I would really appreciate some information, guidance, suggestions.. anything really. I’m finishing my bachelor (sexuality studies) in early 2028 but am open to taking more time / switching programs if need be. I’m not super picky, really just looking for something that’s mentally fulfilling and doesn’t have me coasting along the poverty line. Bonus points if it’s a career that could come with me should I move out of Canada.
Thanks in advance!
Jobadvisor
Based on everything you've shared, a few fields really jump out as strong matches. Let me break down the most promising options:
Top Recommendations
Nursing (RN or NP) is probably your strongest all-around fit. You already love bedside care, you're calm in emergencies, and you want more mental challenge — nursing delivers all of that. A Nurse Practitioner specialization (psychiatric NP especially) would give you clinical autonomy, strong pay, and high international portability. Canada, the US, UK, and Australia all have strong demand. Your current aide experience is a real asset for admission.
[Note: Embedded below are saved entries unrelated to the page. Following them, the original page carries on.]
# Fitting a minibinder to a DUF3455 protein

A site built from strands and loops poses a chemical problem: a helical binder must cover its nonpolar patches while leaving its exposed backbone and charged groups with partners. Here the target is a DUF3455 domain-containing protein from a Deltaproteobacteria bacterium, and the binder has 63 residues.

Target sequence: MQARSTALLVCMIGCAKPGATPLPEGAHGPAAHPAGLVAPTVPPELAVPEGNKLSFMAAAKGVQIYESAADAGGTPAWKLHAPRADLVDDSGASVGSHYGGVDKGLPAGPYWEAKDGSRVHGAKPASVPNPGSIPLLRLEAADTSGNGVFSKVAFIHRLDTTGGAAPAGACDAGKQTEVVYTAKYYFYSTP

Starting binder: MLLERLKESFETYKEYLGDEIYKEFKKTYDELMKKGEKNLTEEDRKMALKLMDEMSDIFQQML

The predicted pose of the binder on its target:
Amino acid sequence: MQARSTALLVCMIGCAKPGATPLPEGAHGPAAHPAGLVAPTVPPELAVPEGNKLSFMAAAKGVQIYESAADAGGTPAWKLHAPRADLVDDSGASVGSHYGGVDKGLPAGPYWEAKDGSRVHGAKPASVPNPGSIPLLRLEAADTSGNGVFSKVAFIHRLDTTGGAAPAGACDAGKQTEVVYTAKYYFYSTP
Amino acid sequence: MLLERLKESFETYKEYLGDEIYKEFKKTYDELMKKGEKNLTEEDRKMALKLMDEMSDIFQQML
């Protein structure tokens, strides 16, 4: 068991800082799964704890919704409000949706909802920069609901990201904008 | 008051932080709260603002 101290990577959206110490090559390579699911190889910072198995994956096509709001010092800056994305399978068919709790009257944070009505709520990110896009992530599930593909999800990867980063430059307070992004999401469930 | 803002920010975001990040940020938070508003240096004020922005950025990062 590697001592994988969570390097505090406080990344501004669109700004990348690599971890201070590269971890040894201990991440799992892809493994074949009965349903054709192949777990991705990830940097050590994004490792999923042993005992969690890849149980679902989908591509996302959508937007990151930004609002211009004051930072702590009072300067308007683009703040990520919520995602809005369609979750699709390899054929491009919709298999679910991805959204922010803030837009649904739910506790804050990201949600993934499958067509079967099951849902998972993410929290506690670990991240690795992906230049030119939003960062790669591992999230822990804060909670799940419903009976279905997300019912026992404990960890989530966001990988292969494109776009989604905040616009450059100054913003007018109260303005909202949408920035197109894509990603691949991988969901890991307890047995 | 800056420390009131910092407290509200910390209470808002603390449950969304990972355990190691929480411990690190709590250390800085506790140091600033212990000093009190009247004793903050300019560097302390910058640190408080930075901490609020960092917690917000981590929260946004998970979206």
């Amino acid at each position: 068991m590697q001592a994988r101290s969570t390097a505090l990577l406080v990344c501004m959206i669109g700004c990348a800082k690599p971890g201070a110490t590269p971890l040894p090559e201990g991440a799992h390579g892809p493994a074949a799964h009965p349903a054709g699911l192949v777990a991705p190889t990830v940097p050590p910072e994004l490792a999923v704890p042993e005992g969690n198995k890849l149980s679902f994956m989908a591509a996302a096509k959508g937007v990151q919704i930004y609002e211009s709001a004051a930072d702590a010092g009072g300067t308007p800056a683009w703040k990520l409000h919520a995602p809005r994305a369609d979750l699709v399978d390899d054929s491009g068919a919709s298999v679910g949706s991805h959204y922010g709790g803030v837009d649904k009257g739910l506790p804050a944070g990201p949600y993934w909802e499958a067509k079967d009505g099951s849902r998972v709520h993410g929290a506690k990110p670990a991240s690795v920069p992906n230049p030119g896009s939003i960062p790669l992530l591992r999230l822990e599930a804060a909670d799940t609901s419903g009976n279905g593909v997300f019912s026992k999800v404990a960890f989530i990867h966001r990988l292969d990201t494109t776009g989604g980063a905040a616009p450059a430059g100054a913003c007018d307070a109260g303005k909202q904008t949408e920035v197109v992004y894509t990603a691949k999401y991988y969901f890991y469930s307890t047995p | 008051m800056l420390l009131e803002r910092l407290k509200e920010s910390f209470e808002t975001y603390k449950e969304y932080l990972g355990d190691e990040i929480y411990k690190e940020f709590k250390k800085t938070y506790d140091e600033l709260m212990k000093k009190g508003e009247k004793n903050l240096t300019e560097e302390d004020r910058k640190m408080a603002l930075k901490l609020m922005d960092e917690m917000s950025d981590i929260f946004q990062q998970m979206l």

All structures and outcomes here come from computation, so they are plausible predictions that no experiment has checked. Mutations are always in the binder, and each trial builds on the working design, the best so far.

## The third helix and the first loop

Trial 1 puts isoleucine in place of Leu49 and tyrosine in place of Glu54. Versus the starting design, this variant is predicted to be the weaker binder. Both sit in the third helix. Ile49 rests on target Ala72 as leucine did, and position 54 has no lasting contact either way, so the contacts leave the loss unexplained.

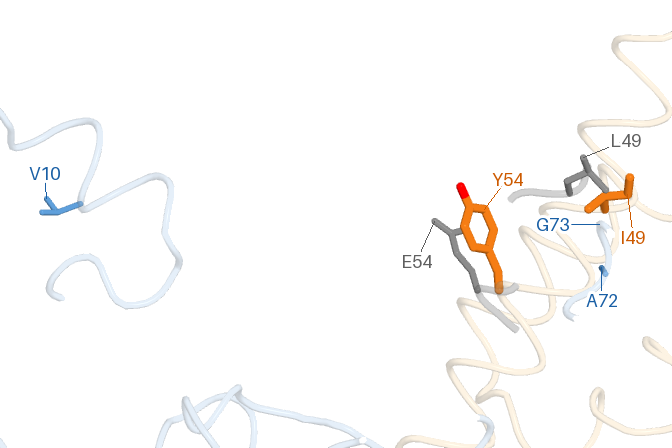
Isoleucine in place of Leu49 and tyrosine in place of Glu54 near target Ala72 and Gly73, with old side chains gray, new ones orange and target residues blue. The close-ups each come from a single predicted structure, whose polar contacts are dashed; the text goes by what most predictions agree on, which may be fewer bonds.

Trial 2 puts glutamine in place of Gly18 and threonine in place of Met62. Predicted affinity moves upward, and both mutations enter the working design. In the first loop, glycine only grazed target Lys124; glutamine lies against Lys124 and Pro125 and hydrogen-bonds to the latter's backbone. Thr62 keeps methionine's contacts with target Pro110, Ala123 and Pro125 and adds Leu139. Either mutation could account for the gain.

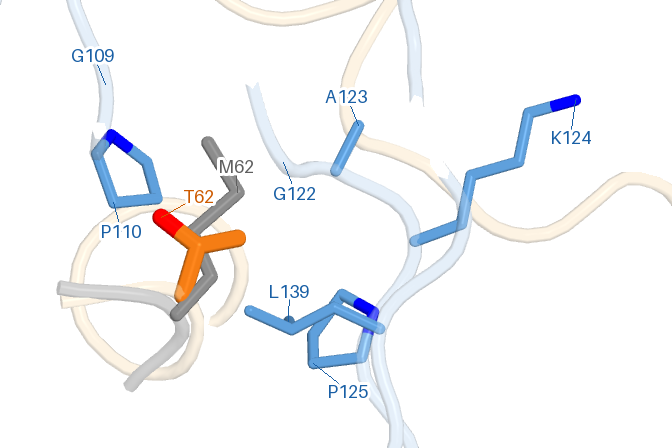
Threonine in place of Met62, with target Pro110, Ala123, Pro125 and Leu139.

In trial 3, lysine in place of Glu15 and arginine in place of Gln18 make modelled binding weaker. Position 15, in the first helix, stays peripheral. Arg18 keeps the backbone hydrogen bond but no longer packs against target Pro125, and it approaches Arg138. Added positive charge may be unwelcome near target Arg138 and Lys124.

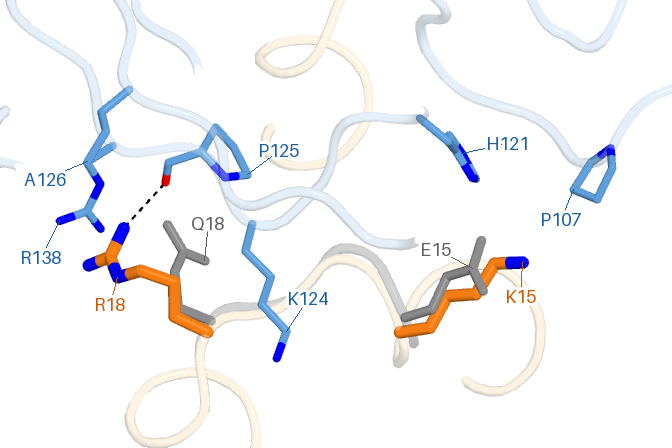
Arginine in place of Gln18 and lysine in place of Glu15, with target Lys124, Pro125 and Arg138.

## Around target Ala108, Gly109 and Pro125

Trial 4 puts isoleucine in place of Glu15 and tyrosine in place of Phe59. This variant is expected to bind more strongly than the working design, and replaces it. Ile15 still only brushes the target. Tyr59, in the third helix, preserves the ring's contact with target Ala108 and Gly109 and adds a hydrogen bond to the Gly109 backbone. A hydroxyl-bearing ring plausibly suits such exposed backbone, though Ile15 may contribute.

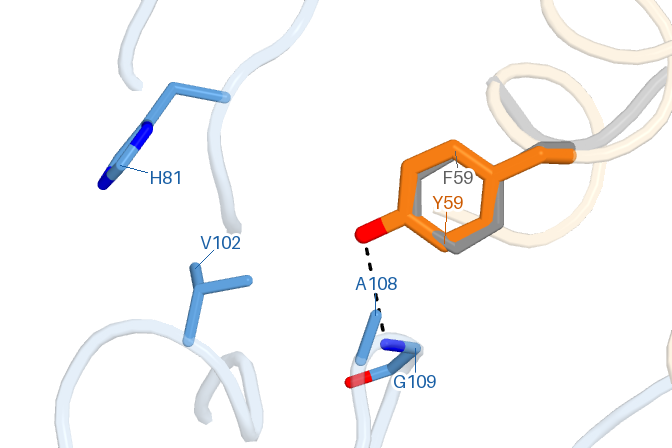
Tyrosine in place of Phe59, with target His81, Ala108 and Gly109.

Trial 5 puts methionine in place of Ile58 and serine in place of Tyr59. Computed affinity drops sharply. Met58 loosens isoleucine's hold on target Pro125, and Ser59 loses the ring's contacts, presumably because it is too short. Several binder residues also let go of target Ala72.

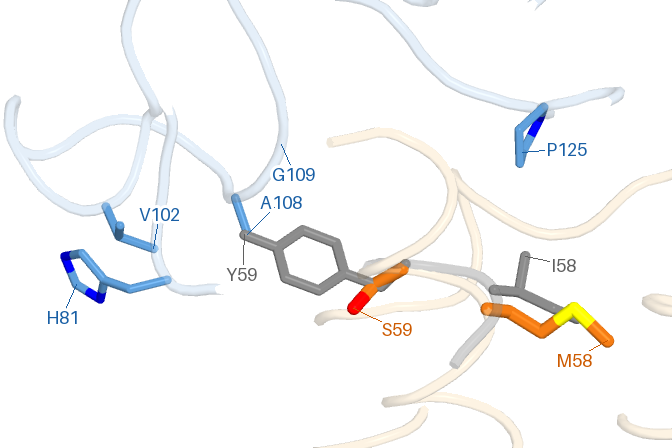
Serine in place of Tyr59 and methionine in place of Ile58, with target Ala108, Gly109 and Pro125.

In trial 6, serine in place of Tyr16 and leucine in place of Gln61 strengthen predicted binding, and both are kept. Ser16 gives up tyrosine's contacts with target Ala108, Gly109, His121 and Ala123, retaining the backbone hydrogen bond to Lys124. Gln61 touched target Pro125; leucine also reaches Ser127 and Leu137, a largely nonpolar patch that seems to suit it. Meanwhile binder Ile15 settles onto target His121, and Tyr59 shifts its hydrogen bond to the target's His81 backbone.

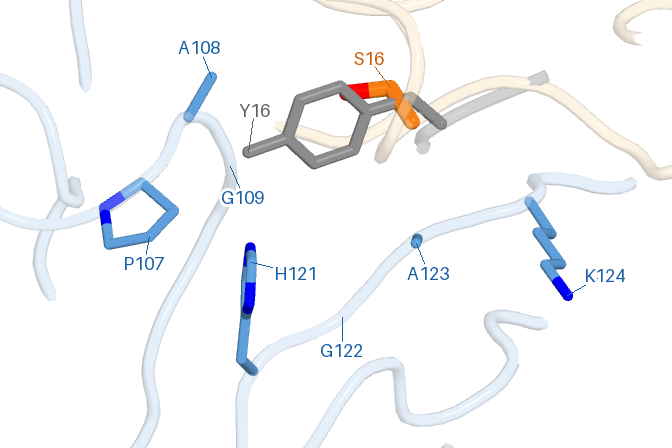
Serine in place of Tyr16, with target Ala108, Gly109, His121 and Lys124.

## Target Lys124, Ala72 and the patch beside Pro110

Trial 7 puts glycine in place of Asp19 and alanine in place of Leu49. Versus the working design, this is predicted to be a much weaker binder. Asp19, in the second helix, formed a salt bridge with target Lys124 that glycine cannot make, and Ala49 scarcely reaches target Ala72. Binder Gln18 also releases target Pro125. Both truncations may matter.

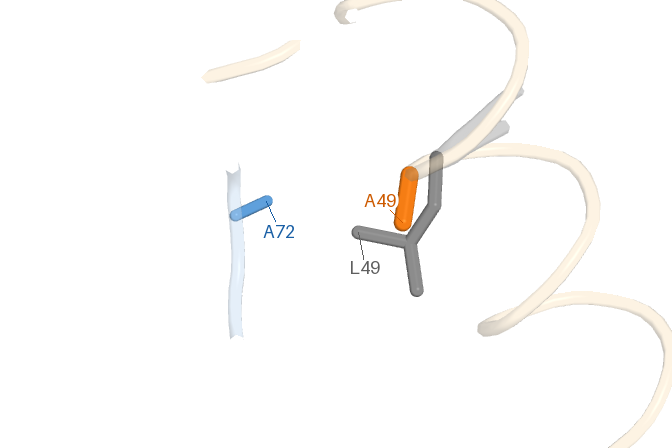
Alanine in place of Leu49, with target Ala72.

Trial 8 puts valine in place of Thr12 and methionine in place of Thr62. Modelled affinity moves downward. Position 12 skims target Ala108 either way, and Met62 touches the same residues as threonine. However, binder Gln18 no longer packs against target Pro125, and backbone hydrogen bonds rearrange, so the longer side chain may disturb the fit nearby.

Psychiatric Nursing or Psychiatry deserves special mention given your community work. Psych nursing is deeply advocacy-oriented, works directly with vulnerable populations (homeless, DV, substance use — exactly your volunteer background), and is chronically understaffed, meaning good job security and negotiating power.
Speech-Language Pathology (SLP) is a hidden gem here. It's highly cerebral, incredibly creative (especially with non-verbal or neurodiverse clients), and one of the most internationally portable health professions. It also pays well and has strong work-life balance. The catch: it requires a master's degree, so it's a longer path.
Social Work (MSW) aligns beautifully with your values and volunteer experience, but be honest with yourself about the pay — especially early career. It can be emotionally taxing with comparatively lower compensation unless you move into clinical private practice or management.
Paramedicine suits your calm-in-emergencies profile, but it's physically demanding and the career ceiling in Canada is lower than the others unless you specialize further.
A few honest observations about your situation:
Your sexuality studies bachelor's is actually not a liability — it's a genuine asset for psych, SLP, social work, or NP programs that value diversity-focused applicants. You don't necessarily need to switch programs unless you want to pivot to a science-heavy path like medicine or perfusion (which requires a very specific science background).
Perfusion is fascinating but is a narrow, specialized field — harder to get into, fewer programs, and less portable. Worth researching but probably not worth restructuring your degree around.
The international portability question is important. In rough order of global portability: RN/NP > SLP > MD/Psychiatry > Social Work > Paramedicine. Nursing credentials transfer most reliably across English-speaking countries.
A practical path worth considering:
Finish your bachelor's, then apply to an RN program (2 years post-degree in Canada via an accelerated stream) and specialize in psychiatric or community nursing. After a few years of experience, a Psychiatric NP gives you clinical independence, strong earnings (~$100–130k+ CAD), and the ability to work almost anywhere. It checks every box you listed.
What feels most important to you — the clinical/hands-on side, the advocacy/systems side, or the creative/communication side? That distinction would help narrow it down further.